The Red Badge of Courage will work for any assignment which requires historical fiction. If the assignment goes further—as does the Junior Project—in asking that you do research on the time period in which the fiction takes place, then the Civil War is a good choice. It’s interesting, there’s a lot of easily accessible information about it, and it’s one of the most important events in the history of the country. Equally, The Red Badge of Courage is a good choice for literary analysis. You can discuss Realism or Naturalism and examples abound. You can make a careful contrast to Romanticism if asked to write a paper comparing and contrasting.

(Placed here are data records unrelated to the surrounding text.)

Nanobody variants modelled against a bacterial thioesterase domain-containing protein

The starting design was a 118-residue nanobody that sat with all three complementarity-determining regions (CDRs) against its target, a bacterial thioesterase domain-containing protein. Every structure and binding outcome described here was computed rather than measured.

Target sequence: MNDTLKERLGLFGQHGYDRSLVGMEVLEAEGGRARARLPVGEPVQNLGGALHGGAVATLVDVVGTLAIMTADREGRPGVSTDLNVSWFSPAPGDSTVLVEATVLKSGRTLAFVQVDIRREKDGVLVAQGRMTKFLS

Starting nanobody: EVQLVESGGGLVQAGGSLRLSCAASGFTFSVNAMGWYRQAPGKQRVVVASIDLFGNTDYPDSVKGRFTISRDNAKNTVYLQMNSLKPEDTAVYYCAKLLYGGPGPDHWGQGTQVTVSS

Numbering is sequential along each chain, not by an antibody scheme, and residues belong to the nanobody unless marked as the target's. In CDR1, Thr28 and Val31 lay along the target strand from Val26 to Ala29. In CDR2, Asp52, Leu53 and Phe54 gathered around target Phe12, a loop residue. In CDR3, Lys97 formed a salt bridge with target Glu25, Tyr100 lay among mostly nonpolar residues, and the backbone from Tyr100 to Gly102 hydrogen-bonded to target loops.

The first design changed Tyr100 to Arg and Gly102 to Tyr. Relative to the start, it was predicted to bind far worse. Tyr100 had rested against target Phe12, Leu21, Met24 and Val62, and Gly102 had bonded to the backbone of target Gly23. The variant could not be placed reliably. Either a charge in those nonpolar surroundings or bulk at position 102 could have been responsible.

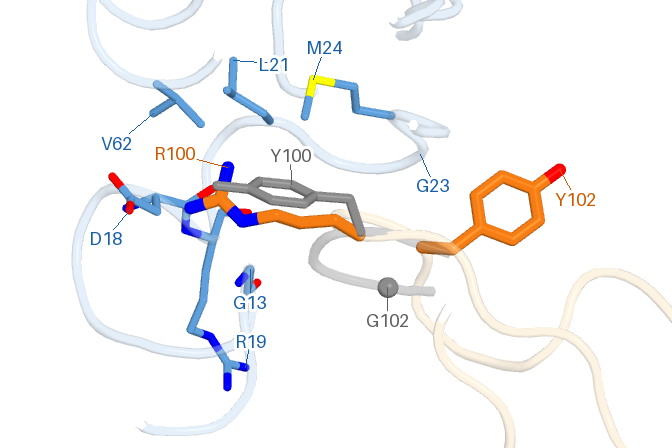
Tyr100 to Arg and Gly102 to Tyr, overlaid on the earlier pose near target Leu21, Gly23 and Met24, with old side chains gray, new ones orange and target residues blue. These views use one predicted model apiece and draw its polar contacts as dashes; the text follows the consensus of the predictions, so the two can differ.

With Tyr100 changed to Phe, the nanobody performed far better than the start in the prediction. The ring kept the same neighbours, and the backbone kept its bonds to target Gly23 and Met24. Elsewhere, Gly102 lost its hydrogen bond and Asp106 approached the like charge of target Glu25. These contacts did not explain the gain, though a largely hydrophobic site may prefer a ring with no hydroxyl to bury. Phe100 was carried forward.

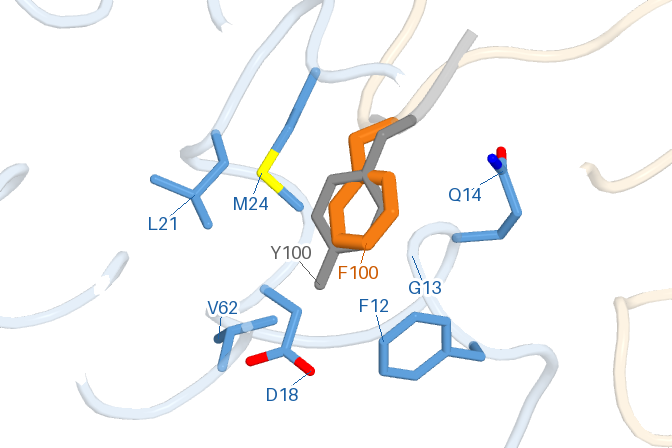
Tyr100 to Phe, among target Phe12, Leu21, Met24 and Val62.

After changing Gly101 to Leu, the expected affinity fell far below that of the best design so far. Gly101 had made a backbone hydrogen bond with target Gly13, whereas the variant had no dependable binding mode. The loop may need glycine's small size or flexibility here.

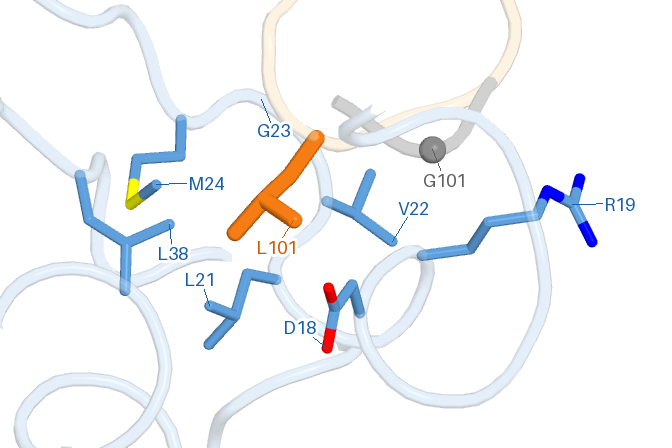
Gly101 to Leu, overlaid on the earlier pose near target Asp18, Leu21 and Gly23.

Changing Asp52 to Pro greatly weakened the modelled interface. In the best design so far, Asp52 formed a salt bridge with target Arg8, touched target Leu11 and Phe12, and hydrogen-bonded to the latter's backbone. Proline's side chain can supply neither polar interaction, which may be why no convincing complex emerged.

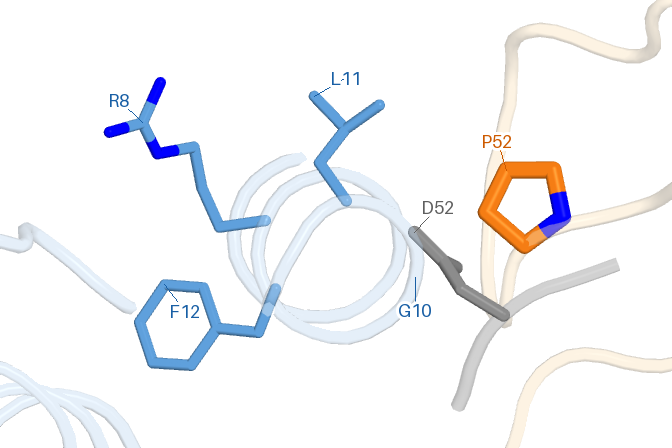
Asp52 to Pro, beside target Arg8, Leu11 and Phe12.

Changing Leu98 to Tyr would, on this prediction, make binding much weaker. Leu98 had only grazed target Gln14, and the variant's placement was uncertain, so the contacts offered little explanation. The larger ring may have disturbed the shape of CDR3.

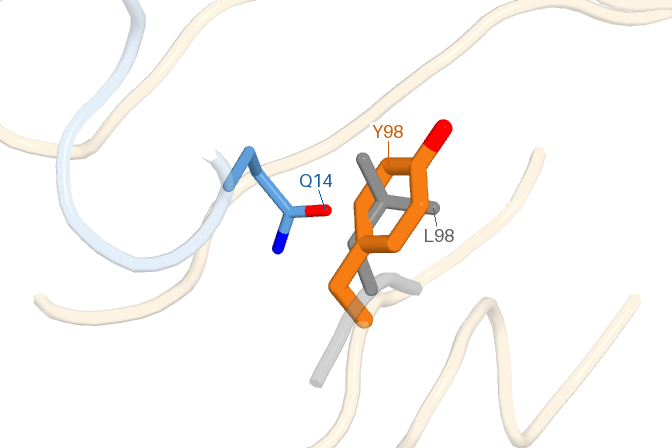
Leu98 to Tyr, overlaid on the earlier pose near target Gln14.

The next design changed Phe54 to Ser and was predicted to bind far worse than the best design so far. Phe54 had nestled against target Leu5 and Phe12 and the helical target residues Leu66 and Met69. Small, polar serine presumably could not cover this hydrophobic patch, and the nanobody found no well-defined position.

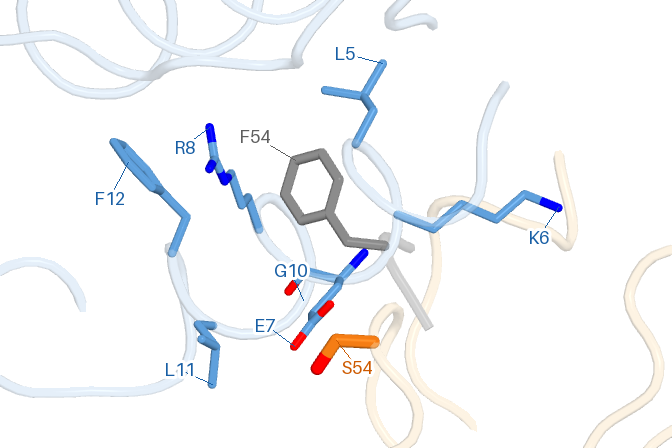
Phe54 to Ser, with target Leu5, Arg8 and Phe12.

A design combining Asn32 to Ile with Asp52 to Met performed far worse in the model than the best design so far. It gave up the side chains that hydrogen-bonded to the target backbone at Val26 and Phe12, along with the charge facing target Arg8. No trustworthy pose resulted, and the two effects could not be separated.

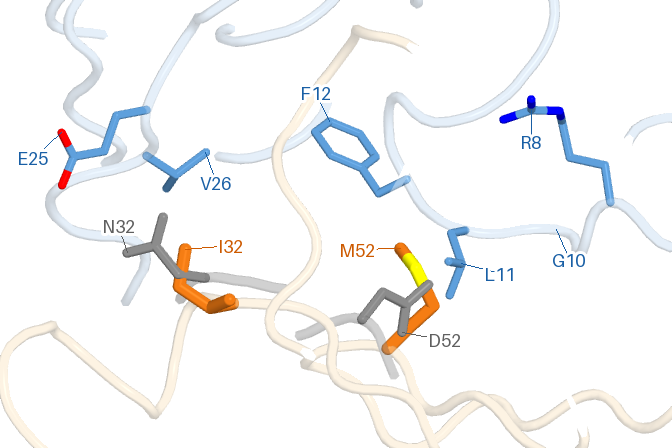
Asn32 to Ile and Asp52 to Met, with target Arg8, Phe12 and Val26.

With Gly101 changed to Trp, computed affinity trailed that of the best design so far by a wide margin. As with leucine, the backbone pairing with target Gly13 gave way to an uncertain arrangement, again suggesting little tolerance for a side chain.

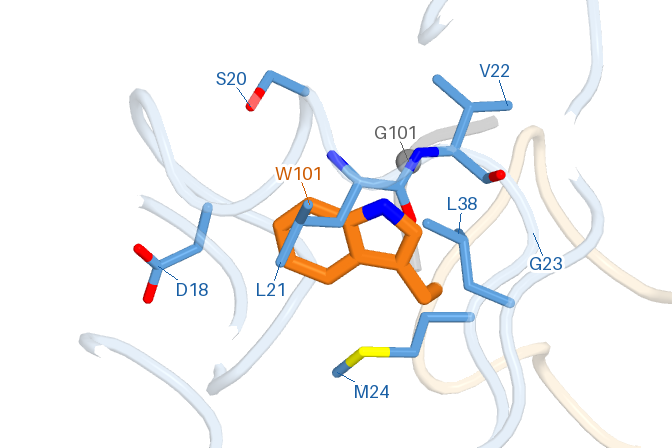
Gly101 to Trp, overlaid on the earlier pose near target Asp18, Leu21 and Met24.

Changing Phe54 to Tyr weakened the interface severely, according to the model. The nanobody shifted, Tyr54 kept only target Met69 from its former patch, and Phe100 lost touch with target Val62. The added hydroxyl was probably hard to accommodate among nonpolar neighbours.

Basically, The Red Badge of Courage details the events in one battle–presumably the Battle of Chancellorsville, Virginia, near Richmond, in 1863. (Although the novel never states this, there are many geographical clues.) The battle is seen through the eyes of an untried young soldier. After a first skirmish, the youth becomes afraid and flees the battlefield, running through the woods. He is ashamed and doesn’t know how he will manage to return to his regiment. He is struck in the head with a rifle butt by another disoriented soldier and wounded. This ‘red badge of courage’ enables the youth to return to his regiment under the pretense that he was wounded in battle. He then has the opportunity to show his mettle.
In discussing the novel, you have many themes to choose from—man v. nature, the individual v. society, coming of age, appearance v. reality, and alienation and loneliness. However, the thought I’ll leave you with is from critic Sharon Cumberland: “The Red Badge of Courage is a study in what a rational person can do in an irrational situation.”